| Material to process |

·····

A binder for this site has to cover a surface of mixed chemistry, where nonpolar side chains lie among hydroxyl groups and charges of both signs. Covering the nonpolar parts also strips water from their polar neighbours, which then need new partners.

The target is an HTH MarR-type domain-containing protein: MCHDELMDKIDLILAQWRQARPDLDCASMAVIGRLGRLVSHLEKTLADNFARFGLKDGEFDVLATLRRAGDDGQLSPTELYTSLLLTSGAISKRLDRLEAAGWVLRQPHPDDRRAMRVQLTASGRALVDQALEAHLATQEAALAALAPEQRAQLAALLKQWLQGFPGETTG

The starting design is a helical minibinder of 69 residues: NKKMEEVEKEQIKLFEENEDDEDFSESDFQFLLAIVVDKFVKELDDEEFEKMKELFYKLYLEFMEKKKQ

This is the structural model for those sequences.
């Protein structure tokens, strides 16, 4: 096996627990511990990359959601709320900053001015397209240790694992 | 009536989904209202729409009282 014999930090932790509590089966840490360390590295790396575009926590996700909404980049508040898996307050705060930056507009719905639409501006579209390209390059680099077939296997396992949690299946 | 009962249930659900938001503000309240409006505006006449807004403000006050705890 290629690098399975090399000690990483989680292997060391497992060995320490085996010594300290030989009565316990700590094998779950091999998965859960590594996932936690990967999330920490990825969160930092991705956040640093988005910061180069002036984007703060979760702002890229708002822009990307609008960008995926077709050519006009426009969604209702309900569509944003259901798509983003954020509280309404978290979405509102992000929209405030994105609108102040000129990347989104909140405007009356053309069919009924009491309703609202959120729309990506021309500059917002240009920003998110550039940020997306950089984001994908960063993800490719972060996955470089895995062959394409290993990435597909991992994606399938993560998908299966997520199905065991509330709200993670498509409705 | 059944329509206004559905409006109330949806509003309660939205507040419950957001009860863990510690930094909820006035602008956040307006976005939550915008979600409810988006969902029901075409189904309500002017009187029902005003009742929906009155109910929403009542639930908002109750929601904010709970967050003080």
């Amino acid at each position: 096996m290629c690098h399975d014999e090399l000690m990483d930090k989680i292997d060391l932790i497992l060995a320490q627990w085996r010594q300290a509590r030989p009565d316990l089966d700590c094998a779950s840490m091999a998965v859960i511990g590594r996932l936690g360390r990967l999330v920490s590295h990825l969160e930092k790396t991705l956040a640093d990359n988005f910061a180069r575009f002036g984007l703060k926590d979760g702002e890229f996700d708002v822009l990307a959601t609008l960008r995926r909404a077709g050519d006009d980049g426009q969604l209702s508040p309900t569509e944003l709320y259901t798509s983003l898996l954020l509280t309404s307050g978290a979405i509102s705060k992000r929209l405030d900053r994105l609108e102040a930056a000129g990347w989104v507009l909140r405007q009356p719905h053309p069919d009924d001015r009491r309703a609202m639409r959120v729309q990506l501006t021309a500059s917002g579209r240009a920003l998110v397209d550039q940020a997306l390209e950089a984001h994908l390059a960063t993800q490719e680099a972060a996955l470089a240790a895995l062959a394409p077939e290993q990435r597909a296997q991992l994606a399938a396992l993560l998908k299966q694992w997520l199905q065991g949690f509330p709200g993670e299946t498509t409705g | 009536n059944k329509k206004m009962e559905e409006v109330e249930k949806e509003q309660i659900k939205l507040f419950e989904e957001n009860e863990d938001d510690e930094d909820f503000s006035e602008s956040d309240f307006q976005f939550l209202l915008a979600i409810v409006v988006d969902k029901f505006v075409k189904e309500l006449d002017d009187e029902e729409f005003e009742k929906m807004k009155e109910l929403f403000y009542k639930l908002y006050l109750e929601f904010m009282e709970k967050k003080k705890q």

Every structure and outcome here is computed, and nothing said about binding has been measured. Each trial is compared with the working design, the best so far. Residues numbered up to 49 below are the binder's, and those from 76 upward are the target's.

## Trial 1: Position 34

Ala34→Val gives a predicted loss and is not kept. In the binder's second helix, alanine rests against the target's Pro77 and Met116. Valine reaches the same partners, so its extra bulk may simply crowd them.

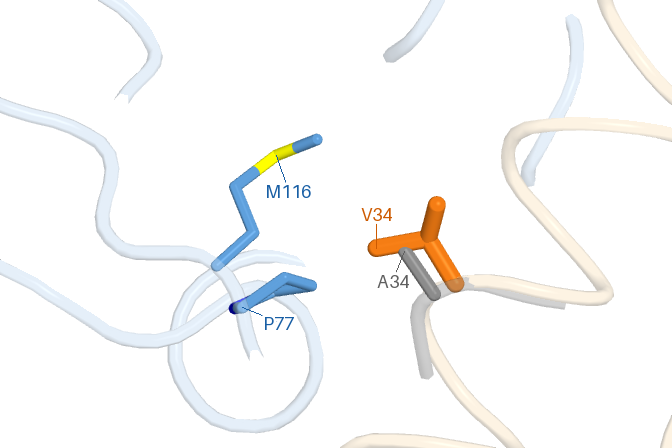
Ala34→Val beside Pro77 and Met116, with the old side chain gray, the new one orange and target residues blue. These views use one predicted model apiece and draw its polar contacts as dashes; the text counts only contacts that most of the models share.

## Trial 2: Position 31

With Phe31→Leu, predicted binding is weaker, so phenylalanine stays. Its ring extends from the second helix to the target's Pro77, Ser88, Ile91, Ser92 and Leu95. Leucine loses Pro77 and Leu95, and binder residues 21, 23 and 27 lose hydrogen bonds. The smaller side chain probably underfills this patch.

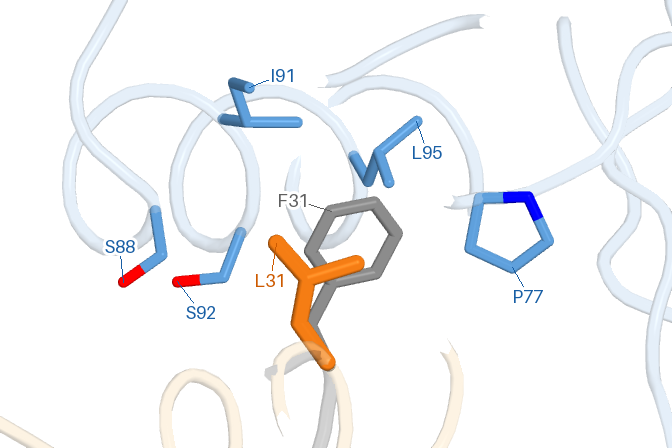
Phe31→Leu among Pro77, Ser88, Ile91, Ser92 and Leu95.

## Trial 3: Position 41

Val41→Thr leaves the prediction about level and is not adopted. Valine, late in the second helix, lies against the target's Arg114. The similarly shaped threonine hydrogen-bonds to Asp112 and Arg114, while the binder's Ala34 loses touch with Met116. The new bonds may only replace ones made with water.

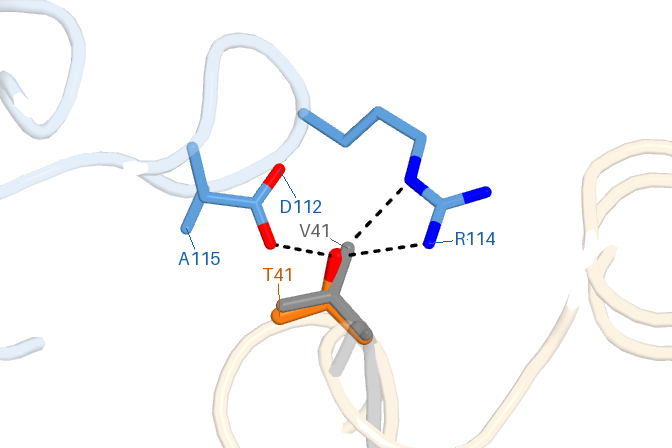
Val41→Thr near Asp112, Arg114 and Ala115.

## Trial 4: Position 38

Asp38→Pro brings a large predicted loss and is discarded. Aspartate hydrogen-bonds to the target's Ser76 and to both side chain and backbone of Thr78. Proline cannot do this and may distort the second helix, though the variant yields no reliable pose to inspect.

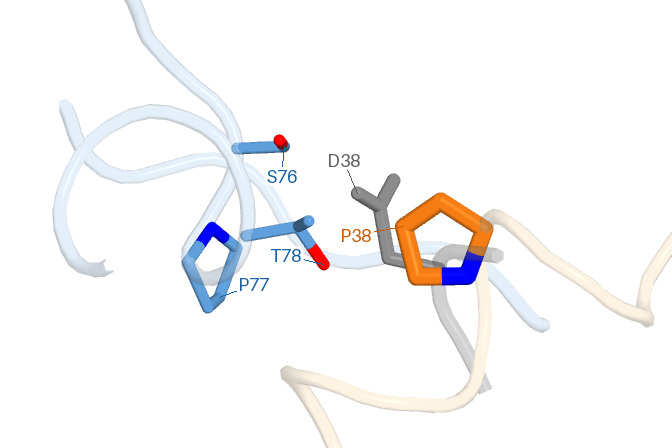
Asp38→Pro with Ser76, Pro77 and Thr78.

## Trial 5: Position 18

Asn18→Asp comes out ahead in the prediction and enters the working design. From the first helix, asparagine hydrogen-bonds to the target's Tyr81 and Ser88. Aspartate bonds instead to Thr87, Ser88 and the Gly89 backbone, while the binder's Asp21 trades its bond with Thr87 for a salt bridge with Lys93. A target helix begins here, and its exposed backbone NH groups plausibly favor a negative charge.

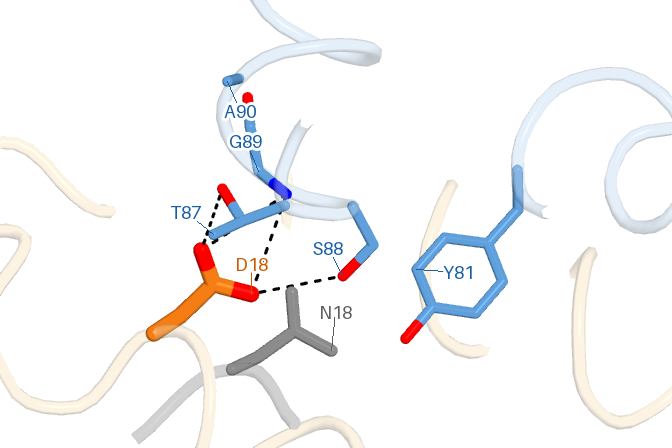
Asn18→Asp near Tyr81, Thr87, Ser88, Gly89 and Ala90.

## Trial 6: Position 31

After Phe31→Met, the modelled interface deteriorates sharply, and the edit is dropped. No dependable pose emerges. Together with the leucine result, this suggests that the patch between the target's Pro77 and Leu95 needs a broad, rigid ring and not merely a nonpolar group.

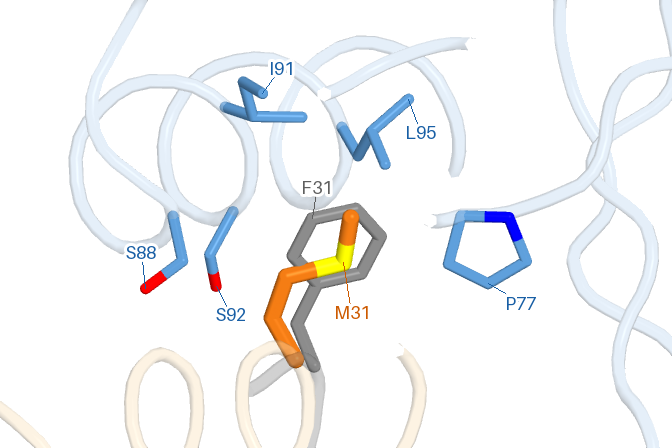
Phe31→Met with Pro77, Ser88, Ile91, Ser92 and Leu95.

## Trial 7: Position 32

·····

| Exercise instructions |
Begin at the top of the listing above and set down each line exactly. Stop after the line that contains "This is the".

| Output below |
A binder for this site has to cover a surface of mixed chemistry, where nonpolar side chains lie among hydroxyl groups and charges of both signs. Covering the nonpolar parts also strips water from their polar neighbours, which then need new partners.

The target is an HTH MarR-type domain-containing protein: MCHDELMDKIDLILAQWRQARPDLDCASMAVIGRLGRLVSHLEKTLADNFARFGLKDGEFDVLATLRRAGDDGQLSPTELYTSLLLTSGAISKRLDRLEAAGWVLRQPHPDDRRAMRVQLTASGRALVDQALEAHLATQEAALAALAPEQRAQLAALLKQWLQGFPGETTG

The starting design is a helical minibinder of 69 residues: NKKMEEVEKEQIKLFEENEDDEDFSESDFQFLLAIVVDKFVKELDDEEFEKMKELFYKLYLEFMEKKKQ

This is the structural model for those sequences.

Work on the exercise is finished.